━━━━━ PROVIDED RECORDS

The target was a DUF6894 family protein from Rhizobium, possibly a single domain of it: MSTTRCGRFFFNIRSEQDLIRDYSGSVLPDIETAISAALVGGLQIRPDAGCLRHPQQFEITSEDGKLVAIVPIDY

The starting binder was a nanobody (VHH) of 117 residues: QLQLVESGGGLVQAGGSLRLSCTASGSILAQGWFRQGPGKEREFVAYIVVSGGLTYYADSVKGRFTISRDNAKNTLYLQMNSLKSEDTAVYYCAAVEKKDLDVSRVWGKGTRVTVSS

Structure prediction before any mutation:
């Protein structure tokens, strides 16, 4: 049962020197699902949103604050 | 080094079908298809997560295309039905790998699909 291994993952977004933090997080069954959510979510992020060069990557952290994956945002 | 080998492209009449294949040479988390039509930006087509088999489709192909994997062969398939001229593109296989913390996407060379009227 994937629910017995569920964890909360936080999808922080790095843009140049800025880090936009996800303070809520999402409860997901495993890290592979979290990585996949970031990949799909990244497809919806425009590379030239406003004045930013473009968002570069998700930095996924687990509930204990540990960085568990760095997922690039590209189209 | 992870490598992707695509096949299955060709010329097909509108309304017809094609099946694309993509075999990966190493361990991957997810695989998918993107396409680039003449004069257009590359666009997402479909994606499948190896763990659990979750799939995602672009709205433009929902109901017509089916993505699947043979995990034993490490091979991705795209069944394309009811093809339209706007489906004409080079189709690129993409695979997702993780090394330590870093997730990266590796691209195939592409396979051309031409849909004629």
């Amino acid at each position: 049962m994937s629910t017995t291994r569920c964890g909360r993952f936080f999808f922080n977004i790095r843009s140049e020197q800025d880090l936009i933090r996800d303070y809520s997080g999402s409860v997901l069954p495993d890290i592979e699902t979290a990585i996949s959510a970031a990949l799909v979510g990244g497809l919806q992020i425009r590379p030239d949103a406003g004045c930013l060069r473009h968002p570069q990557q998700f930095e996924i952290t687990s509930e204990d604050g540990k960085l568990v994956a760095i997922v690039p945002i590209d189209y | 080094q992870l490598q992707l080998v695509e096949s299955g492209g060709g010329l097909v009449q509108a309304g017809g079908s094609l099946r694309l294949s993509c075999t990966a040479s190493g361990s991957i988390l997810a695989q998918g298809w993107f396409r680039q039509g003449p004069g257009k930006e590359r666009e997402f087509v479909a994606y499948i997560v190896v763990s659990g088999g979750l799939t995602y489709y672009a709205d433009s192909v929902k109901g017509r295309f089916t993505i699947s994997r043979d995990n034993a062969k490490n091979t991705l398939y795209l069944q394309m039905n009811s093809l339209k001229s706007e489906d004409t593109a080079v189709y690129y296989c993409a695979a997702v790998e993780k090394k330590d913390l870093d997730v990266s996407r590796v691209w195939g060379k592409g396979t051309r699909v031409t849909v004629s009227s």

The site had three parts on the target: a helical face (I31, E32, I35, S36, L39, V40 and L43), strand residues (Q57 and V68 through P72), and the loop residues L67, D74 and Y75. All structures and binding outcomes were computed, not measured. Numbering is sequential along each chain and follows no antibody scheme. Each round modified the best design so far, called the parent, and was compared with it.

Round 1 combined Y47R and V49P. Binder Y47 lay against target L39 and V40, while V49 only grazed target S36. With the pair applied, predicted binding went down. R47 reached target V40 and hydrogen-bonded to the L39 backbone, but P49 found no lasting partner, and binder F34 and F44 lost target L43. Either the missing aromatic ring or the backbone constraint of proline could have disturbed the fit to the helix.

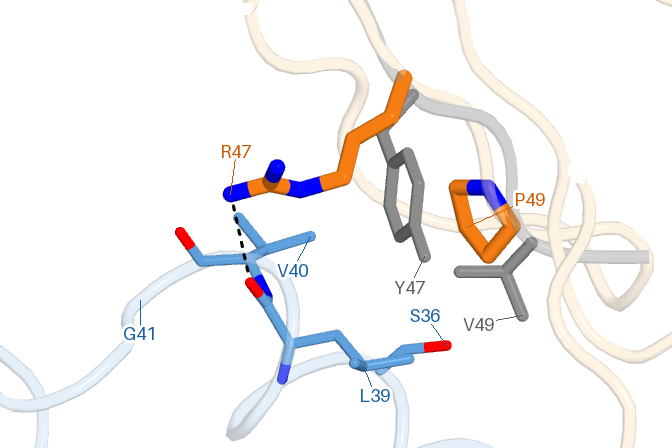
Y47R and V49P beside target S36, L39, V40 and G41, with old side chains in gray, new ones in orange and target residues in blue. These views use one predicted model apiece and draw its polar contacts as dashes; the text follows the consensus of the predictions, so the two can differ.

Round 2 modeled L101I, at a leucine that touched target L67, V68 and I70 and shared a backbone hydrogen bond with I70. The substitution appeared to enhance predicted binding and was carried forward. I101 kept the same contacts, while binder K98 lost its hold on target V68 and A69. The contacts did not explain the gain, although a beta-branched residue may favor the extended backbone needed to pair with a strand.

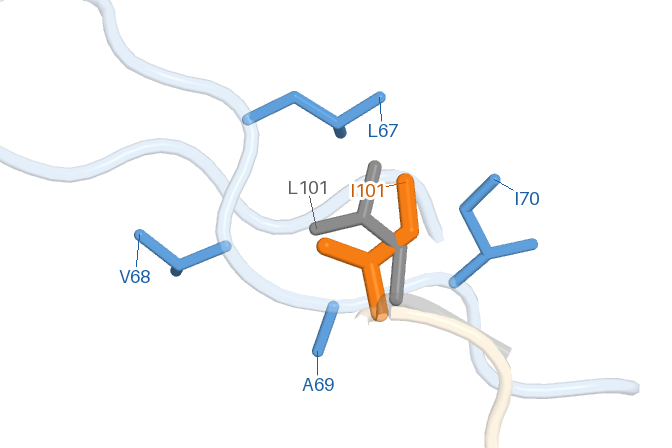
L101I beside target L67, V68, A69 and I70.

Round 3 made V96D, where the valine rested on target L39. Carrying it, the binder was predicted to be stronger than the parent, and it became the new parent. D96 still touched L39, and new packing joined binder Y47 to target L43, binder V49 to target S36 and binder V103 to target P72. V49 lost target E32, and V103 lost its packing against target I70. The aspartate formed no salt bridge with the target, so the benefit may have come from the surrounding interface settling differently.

━━━━━━━━━━

[TASK STATEMENT] Among the records above, find each line holding the string "pair" and pull it out.

[OUTPUT]
Round 1 combined Y47R and V49P. Binder Y47 lay against target L39 and V40, while V49 only grazed target S36. With the pair applied, predicted binding went down. R47 reached target V40 and hydrogen-bonded to the L39 backbone, but P49 found no lasting partner, and binder F34 and F44 lost target L43. Either the missing aromatic ring or the backbone constraint of proline could have disturbed the fit to the helix.
Round 2 modeled L101I, at a leucine that touched target L67, V68 and I70 and shared a backbone hydrogen bond with I70. The substitution appeared to enhance predicted binding and was carried forward. I101 kept the same contacts, while binder K98 lost its hold on target V68 and A69. The contacts did not explain the gain, although a beta-branched residue may favor the extended backbone needed to pair with a strand.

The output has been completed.